## [Problem description]
Return a copy of every line in the records that includes the word "QVQLVESGGGPVEAGGSLRLSCAASGRTVDIYAMAWFRQAPGKEREFLSVLNLDYDHASIADSVKGRFTMSRDPAKITVYLQMNGLKPEDTAVYYCAATESDFFFFPRLVEGYDDWGQGTQVTVSS".

## [Task material]

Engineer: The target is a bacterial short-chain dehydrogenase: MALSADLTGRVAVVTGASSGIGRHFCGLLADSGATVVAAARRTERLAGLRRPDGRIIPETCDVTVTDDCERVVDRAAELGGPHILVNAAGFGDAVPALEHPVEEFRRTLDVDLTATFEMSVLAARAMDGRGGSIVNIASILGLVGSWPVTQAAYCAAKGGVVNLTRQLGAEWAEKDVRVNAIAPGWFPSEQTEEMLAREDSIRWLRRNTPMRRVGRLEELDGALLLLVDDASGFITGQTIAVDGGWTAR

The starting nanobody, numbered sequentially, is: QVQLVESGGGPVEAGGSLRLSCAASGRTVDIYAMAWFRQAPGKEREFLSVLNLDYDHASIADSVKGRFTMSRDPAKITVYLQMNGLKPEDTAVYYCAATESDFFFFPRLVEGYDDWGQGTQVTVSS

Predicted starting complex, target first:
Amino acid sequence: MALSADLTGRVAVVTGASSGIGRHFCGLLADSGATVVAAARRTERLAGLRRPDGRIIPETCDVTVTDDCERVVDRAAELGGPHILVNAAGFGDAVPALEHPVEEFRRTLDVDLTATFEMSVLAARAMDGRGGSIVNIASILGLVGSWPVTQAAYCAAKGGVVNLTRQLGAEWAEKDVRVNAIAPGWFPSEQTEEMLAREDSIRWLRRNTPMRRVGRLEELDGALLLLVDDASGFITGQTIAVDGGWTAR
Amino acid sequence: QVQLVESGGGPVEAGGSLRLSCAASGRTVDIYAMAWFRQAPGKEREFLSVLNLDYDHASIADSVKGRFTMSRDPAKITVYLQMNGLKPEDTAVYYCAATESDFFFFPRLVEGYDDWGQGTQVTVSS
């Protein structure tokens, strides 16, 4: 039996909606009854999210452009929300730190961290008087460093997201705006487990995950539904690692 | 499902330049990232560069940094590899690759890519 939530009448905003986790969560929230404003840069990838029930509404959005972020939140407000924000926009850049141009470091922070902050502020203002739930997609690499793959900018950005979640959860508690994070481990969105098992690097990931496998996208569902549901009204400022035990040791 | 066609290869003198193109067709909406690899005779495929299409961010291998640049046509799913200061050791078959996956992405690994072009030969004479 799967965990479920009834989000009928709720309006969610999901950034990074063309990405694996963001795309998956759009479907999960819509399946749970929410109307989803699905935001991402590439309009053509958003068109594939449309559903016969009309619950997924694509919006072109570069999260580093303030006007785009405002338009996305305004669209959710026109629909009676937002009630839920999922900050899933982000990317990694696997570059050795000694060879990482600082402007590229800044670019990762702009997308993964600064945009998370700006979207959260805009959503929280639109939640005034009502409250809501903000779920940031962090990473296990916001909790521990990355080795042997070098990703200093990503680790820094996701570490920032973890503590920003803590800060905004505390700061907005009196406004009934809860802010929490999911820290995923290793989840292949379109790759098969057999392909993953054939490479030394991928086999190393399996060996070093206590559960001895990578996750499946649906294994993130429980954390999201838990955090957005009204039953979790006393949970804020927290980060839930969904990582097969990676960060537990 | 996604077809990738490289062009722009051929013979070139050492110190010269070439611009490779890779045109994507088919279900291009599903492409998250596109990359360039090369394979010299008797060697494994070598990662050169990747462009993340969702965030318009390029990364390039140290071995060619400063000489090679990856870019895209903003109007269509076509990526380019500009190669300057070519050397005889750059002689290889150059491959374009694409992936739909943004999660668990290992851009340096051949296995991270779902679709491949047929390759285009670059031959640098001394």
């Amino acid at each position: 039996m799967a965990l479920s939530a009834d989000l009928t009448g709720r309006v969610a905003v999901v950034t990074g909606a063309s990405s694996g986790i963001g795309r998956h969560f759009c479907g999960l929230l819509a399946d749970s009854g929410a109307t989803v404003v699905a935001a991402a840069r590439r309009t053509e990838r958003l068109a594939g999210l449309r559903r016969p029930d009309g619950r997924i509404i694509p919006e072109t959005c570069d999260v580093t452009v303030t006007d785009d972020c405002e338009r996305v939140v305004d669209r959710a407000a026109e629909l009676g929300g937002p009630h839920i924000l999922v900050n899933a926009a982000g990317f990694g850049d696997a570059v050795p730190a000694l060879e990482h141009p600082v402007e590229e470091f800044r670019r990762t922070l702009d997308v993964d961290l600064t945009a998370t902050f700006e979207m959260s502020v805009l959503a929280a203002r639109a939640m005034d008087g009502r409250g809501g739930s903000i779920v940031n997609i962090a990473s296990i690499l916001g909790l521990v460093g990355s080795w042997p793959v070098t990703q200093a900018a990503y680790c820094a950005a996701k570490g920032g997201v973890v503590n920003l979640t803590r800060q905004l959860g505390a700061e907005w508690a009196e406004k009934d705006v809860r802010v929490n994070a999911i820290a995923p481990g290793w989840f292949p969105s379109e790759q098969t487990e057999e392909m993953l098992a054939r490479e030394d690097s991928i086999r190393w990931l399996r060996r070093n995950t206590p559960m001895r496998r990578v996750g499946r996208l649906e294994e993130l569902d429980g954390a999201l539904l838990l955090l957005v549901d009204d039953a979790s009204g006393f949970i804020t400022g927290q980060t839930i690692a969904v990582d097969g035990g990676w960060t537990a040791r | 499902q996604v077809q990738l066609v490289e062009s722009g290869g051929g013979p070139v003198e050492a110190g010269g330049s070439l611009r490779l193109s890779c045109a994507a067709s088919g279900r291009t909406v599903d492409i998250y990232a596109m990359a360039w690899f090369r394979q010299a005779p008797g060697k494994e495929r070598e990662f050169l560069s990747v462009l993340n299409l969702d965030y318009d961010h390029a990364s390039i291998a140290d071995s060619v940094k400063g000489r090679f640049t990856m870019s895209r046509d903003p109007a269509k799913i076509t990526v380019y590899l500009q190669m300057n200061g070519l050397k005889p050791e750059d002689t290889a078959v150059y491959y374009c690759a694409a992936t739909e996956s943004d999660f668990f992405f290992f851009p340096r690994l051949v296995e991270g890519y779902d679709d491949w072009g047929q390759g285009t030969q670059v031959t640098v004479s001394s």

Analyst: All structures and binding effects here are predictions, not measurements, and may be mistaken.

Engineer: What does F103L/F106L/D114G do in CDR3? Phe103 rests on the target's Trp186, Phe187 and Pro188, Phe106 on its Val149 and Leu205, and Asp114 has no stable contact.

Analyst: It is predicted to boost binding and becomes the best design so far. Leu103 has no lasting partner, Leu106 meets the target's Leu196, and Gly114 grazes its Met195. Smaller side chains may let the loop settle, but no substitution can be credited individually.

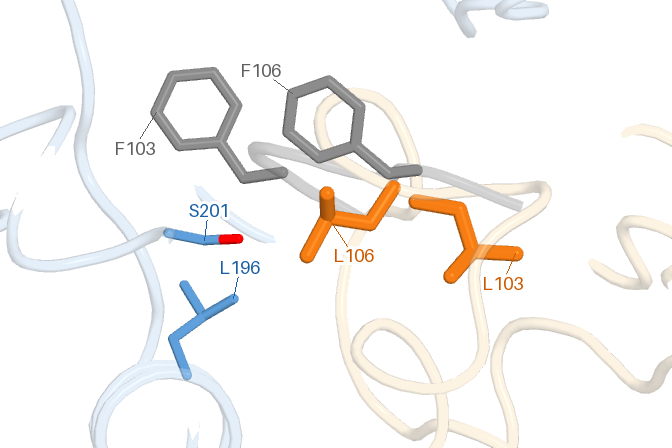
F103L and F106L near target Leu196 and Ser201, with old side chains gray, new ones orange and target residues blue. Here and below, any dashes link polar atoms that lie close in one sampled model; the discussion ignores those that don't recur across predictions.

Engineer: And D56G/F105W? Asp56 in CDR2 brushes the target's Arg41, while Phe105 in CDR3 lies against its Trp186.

## [Solution below]
The starting nanobody, numbered sequentially, is: QVQLVESGGGPVEAGGSLRLSCAASGRTVDIYAMAWFRQAPGKEREFLSVLNLDYDHASIADSVKGRFTMSRDPAKITVYLQMNGLKPEDTAVYYCAATESDFFFFPRLVEGYDDWGQGTQVTVSS
Amino acid sequence: QVQLVESGGGPVEAGGSLRLSCAASGRTVDIYAMAWFRQAPGKEREFLSVLNLDYDHASIADSVKGRFTMSRDPAKITVYLQMNGLKPEDTAVYYCAATESDFFFFPRLVEGYDDWGQGTQVTVSS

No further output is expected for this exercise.